*DATA FOR REVIEW:*
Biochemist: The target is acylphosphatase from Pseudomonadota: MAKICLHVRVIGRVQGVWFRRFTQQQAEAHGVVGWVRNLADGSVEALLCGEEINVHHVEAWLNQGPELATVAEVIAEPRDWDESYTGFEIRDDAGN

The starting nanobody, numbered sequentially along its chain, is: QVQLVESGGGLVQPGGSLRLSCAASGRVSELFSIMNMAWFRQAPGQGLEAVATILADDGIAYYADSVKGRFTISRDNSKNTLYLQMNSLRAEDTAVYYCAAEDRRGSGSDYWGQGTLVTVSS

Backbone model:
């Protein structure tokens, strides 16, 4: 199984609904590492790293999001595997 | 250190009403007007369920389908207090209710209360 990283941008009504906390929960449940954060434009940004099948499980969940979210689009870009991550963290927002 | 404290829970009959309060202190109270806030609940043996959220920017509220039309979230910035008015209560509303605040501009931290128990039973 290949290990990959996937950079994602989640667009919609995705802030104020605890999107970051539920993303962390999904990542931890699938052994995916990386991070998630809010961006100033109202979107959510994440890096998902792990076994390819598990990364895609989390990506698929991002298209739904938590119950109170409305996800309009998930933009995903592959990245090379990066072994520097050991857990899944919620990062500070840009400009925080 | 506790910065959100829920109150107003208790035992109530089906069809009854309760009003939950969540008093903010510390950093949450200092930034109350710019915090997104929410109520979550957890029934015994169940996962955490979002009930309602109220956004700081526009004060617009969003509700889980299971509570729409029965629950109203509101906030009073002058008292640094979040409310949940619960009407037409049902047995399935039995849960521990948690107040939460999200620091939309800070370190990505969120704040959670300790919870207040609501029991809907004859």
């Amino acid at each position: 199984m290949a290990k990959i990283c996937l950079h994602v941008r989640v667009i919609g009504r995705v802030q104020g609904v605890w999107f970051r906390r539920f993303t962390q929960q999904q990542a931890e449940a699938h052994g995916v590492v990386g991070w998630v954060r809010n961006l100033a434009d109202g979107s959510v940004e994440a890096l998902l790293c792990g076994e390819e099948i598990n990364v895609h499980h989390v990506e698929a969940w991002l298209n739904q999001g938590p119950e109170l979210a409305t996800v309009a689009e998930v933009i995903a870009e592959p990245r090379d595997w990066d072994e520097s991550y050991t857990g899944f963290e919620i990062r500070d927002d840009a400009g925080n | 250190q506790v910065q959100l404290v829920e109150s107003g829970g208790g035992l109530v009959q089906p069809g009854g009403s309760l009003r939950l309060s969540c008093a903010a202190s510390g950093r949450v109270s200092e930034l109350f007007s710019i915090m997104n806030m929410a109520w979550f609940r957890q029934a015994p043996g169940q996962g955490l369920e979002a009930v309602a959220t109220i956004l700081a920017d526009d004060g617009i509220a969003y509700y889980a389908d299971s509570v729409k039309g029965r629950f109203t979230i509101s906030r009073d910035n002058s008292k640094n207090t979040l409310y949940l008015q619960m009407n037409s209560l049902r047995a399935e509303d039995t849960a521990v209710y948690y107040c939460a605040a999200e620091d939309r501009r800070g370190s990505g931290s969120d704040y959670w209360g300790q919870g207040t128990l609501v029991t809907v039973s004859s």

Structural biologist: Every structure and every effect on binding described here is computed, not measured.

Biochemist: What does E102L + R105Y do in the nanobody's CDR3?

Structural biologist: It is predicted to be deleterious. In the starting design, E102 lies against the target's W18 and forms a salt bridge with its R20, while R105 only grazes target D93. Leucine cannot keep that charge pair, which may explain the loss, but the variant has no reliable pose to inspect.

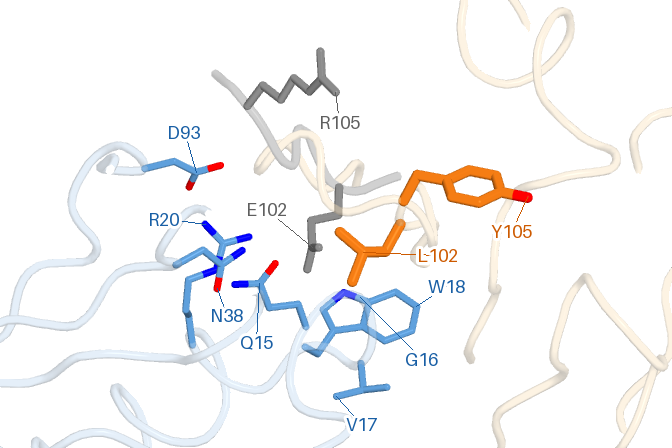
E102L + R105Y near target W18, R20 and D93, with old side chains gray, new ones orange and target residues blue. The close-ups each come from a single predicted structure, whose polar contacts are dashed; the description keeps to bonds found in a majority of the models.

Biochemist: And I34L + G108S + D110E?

*TASK STATEMENT:*
Transcribe exactly the lines from the one containing "Biochemist: What does" through the last line of the records above, and nothing else. Leave out the pictures.

*RESPONSE FOR THIS EXERCISE:*
Biochemist: What does E102L + R105Y do in the nanobody's CDR3?

Structural biologist: It is predicted to be deleterious. In the starting design, E102 lies against the target's W18 and forms a salt bridge with its R20, while R105 only grazes target D93. Leucine cannot keep that charge pair, which may explain the loss, but the variant has no reliable pose to inspect.

E102L + R105Y near target W18, R20 and D93, with old side chains gray, new ones orange and target residues blue. The close-ups each come from a single predicted structure, whose polar contacts are dashed; the description keeps to bonds found in a majority of the models.

Biochemist: And I34L + G108S + D110E?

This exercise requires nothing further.